Toutefois, tous ces centres d'intérêts n'effacent pas la passion de Maurice Lacroix pour l'école laïque. Il évoque celle-ci lors de la séance du 15 mars en disant simplement : « J'en ai été élève, j'en suis fonctionnaire et je lui ai confié mes enfants ». Sa participation à la Commission de l'éducation nationale et des beaux arts est très active, puisque, sur des sujets techniques relatifs aux heures supplémentaires et au Conseil supérieur de l'éducation nationale, il en est le rapporteur à trois reprises, les 19 février, 23 mars et 13 avril 1946. Il interpelle aussi le ministre par une question écrite, le 18 décembre 1945, sur la pension des enseignants retraités. Son combat au sein de l'Assemblée vise essentiellement à conserver à l'éducation nationale et à ses agents des moyens décents pour faire leur œuvre dans la formation des futurs citoyens.

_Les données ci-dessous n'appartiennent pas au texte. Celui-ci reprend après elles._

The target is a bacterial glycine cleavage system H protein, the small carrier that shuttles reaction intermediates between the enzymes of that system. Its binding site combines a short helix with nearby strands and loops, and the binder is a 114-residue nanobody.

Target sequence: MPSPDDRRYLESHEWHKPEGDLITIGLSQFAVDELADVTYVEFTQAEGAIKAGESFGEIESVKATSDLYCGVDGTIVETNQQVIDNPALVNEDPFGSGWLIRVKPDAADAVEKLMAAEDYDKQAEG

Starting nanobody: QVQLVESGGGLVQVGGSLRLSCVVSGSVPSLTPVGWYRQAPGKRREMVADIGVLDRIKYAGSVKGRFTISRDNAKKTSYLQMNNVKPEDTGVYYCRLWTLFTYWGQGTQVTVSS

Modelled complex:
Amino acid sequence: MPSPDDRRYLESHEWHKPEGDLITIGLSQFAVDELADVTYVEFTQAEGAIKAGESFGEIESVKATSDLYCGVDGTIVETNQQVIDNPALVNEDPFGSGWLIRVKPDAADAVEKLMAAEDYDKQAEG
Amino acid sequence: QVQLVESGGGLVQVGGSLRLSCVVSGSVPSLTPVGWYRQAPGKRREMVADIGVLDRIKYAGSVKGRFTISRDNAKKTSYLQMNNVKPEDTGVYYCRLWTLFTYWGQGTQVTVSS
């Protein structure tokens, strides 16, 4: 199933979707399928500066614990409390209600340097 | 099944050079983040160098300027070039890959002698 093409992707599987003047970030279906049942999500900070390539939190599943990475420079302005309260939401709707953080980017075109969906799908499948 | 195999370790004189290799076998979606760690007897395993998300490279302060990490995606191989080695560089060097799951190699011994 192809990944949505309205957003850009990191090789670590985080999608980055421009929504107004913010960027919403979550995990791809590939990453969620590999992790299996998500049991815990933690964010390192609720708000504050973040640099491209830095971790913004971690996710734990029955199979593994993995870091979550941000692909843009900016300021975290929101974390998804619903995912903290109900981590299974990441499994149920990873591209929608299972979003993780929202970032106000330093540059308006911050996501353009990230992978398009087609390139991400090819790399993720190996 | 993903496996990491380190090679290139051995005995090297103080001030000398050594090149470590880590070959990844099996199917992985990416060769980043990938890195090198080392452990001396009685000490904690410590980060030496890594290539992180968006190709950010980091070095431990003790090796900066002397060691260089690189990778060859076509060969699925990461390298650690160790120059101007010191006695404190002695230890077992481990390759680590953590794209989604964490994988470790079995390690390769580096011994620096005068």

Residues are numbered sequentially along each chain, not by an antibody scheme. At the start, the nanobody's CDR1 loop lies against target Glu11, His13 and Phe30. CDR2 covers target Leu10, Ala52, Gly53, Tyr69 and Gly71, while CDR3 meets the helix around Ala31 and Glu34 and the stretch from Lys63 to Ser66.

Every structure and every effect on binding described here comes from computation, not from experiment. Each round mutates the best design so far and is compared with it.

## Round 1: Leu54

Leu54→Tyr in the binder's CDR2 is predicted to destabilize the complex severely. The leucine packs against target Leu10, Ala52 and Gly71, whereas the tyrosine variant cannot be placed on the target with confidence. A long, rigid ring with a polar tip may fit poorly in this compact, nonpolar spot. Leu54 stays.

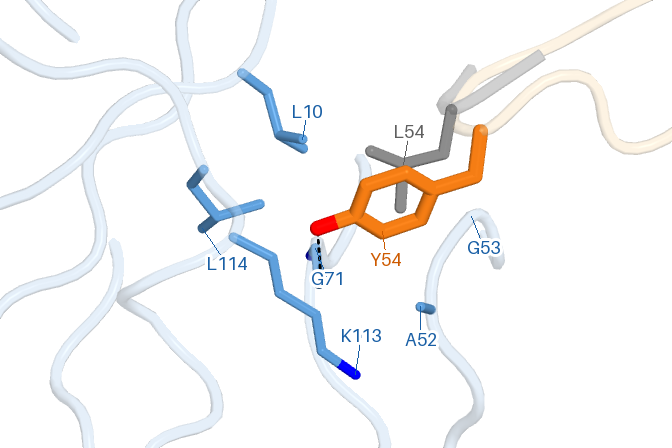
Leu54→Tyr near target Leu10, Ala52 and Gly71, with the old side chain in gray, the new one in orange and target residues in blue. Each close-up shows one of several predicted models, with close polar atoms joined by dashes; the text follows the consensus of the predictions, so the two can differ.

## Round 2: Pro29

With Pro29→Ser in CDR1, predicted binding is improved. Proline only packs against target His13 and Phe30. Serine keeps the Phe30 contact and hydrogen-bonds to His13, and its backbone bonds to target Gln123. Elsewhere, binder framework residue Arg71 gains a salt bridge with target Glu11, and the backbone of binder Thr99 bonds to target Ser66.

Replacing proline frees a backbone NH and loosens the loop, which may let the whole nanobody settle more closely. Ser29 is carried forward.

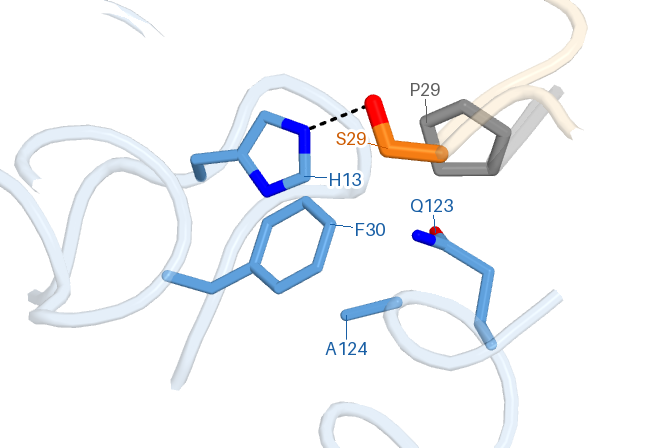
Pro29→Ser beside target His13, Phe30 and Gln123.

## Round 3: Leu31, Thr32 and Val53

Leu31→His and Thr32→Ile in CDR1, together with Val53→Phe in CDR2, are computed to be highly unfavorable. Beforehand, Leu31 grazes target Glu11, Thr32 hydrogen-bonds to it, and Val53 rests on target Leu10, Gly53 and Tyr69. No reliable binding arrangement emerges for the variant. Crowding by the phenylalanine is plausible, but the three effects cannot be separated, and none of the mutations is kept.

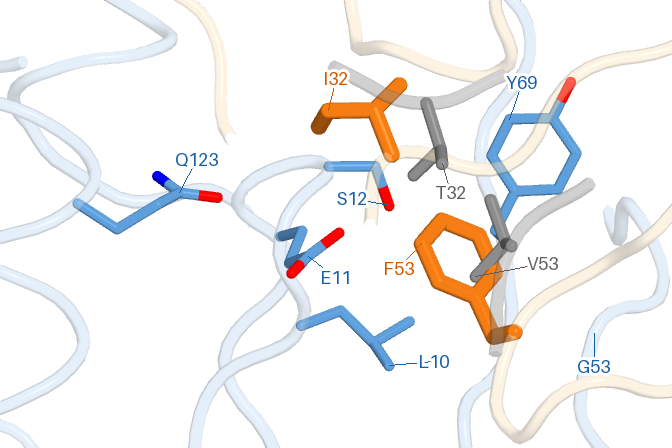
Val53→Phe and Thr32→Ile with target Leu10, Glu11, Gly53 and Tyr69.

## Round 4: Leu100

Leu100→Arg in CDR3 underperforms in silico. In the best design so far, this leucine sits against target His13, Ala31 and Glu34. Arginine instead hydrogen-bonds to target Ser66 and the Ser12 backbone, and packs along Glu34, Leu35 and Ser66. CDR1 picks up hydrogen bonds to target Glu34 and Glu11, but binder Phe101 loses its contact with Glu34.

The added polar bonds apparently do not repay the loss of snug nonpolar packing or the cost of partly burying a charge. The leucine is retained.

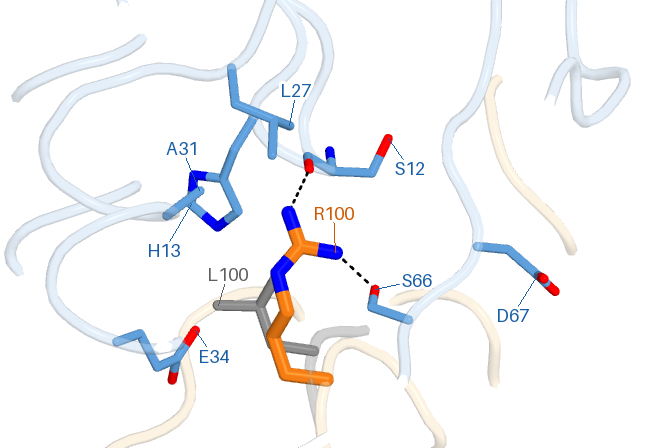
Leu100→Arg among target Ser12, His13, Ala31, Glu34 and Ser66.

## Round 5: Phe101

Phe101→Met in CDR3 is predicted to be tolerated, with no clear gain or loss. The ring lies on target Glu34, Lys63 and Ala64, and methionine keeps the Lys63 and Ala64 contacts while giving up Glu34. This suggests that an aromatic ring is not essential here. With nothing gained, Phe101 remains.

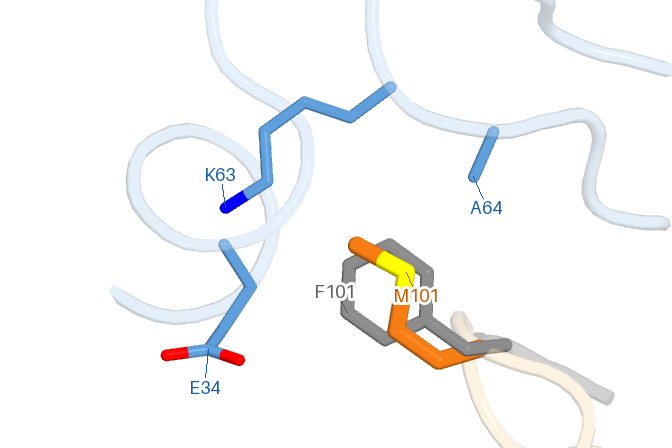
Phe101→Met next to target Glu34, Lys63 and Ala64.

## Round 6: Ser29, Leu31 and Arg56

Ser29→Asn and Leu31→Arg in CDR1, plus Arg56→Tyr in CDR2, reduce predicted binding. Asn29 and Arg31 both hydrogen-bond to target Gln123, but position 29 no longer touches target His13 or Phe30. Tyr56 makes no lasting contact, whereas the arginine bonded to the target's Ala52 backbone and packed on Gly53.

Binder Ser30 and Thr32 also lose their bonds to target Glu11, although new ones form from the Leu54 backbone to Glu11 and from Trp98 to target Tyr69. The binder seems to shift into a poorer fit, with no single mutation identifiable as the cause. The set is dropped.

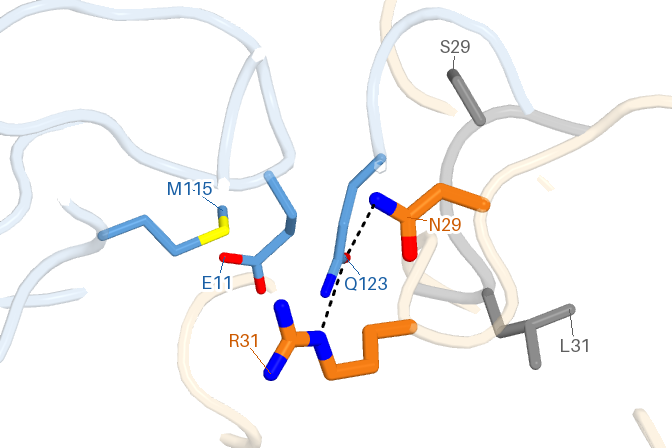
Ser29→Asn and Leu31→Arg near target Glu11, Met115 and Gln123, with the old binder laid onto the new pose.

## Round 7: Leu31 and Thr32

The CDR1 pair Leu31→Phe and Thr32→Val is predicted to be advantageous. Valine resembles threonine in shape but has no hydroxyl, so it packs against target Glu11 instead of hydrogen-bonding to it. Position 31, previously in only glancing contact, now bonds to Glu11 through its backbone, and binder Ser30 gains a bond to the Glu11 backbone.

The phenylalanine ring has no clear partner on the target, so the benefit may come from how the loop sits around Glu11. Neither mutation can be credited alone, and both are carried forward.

Professeur mais aussi chrétien et père de famille, Maurice Lacroix cherche à protéger la cellule familiale. Il dépose ainsi, le 23 novembre 1946, une proposition de résolution tendant à donner aux chefs de famille les mêmes avantages fiscaux que les contribuables sans enfants. Quelques mois plus tard, le 19 mars 1946, il prend position en faveur de l'amendement de Germaine Peyrolles qui tend à faire une place à la famille dans le Préambule à la Constitution. Il sait aussi parler de la grande famille ouvrière au sein de la Commission du travail, dont il sera rapporteur, le 24 avril 1946, pour autoriser le gouvernement provisoire à changer la constitution de l'Organisation internationale du travail.

Il ne se représente pas en 1946 mais tente à nouveau sa chance en 1951 dans la deuxième circonscription de la Seine. Second sur une liste du Cartel des gauches indépendantes conduite par Claude Bourdet qui obtient moins de deux pour cent des suffrages exprimés, il n'est pas élu. Maurice Lacroix retrouve donc ses élèves dès 1946 et reprend la rédaction d'un Dictionnaire Grec-Français et la traduction des Bacchantes d'Euripide. Mais ses publications ne dépasseront jamais la confidentialité des spécialistes du grec ancien. Sa dernière lutte il la mènera contre la création d'une agrégation de lettres modernes, tant il croit à la valeur pédagogique de l'apprentissage du grec et lu latin. Il poursuivra jusqu'à quatre-vingt-cinq ans son enseignement du grec aux agrégatifs du cours Sévigné à Paris. Sa mort, onze ans plus tard, en 1989, conclura la vie bien remplie de ce chrétien fervent, défenseur de la démocratie et de la langue de Périclès.